There are several approaches to handle constrained optimization problems, and the choice of method depends on the nature of your problem. Here are a few common methods that might be relevant to your situation:
Penalty Function Method: You can convert the constrained optimization problem into an unconstrained problem by adding a penalty term to your objective function. This penalty term penalizes violations of the constraints, and you can adjust the penalty parameter to balance between staying within the feasible domain and minimizing the objective function.
Barrier Function Method: Similar to the penalty method, you can use barrier functions to transform the constrained problem into an unconstrained one. Barrier functions become very large as you approach the boundary of the feasible region, discouraging the optimization algorithm from moving outside of it.
Interior Point Methods: These methods work directly within the feasible region by iteratively moving towards the optimum while respecting the constraints. They are particularly useful for problems with both equality and inequality constraints.

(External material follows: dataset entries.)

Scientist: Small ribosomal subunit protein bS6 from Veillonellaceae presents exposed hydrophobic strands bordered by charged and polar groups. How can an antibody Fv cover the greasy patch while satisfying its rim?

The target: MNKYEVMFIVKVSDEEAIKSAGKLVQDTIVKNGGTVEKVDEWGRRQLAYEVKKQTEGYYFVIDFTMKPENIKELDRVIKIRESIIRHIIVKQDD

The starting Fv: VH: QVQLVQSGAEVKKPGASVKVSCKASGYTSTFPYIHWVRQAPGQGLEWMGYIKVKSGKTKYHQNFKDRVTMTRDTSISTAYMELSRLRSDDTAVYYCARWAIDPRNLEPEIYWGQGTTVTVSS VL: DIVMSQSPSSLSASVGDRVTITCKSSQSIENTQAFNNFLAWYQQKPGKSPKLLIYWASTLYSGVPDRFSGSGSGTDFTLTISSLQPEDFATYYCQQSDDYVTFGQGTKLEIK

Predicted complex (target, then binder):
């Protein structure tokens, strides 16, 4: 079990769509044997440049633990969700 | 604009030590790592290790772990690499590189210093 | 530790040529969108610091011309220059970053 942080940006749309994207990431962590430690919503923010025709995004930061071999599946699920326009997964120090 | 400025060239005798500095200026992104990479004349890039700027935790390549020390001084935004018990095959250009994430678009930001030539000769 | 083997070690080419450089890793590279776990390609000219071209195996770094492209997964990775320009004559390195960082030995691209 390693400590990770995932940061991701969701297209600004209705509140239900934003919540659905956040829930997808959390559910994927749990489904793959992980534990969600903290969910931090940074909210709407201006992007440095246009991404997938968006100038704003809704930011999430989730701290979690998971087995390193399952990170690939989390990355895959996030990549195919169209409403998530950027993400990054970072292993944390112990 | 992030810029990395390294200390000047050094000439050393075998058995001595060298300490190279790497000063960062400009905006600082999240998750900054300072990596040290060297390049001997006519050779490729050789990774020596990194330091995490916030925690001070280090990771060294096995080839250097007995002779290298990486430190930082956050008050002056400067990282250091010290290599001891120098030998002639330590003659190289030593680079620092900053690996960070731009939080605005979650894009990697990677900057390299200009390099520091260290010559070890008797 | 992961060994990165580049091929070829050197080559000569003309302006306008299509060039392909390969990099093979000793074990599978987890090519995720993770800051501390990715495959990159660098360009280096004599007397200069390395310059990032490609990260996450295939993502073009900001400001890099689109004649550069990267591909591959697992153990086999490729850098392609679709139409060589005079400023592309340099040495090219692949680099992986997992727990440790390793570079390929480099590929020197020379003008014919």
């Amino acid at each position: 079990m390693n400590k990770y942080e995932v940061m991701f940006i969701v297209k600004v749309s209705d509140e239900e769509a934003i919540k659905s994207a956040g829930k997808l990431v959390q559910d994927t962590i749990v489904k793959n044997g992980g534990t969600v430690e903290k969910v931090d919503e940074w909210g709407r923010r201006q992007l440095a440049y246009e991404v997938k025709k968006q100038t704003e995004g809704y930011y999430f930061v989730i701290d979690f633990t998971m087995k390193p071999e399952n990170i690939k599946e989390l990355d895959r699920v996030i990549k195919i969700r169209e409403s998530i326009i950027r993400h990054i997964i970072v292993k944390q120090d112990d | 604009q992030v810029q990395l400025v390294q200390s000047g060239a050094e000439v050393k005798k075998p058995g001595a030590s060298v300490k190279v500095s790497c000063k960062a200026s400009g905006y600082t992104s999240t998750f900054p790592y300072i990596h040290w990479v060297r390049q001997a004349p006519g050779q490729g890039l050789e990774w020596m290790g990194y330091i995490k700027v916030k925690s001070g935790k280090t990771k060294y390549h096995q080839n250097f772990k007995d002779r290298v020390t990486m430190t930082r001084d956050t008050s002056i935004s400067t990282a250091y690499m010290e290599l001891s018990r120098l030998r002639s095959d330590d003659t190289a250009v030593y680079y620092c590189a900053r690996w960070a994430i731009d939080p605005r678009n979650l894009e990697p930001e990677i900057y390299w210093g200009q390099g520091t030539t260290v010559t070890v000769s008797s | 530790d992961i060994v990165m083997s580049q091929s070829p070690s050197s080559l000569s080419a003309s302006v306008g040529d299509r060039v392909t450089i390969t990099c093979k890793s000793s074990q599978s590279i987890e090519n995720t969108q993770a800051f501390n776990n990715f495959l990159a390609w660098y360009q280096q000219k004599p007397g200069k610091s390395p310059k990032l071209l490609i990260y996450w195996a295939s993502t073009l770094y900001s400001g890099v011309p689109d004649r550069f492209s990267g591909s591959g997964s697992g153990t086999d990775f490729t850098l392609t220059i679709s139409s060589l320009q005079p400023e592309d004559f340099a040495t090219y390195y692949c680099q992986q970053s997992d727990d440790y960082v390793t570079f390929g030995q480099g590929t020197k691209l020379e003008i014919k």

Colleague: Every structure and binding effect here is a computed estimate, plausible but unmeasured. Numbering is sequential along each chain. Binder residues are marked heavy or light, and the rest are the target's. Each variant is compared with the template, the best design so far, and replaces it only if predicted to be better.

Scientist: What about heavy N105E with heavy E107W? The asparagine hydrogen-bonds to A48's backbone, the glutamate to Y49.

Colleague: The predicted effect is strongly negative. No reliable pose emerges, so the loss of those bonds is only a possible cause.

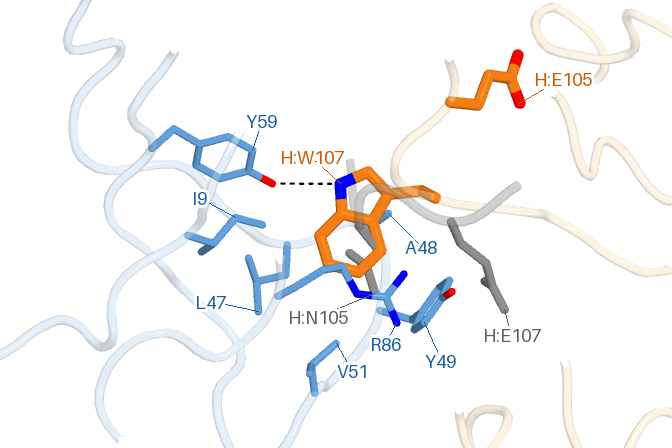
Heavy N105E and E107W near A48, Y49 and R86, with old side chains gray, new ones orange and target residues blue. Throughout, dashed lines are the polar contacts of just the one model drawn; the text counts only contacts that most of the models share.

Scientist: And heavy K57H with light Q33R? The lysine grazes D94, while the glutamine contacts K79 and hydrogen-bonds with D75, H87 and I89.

Augmented Lagrangian Method: This approach combines the ideas of penalty functions and Lagrange multipliers to solve constrained optimization problems. It involves iteratively updating Lagrange multipliers and penalty parameters.
Sequential Quadratic Programming (SQP): SQP is an iterative method that approximates the constrained problem by solving a sequence of unconstrained quadratic subproblems, taking into account the constraints at each step.
And finally, the one I think you have in mind...
- Genetic Algorithms or Simulated Annealing: These are heuristic methods that can explore the feasible region, making occasional "jumps" outside and returning while maintaining a balance between exploration and exploitation.
The choice of method depends on the specific characteristics of your problem and the computational resources available. Some problems may benefit from hybrid approaches that combine multiple techniques. You may need to experiment with different methods to find the one that works best for your particular situation.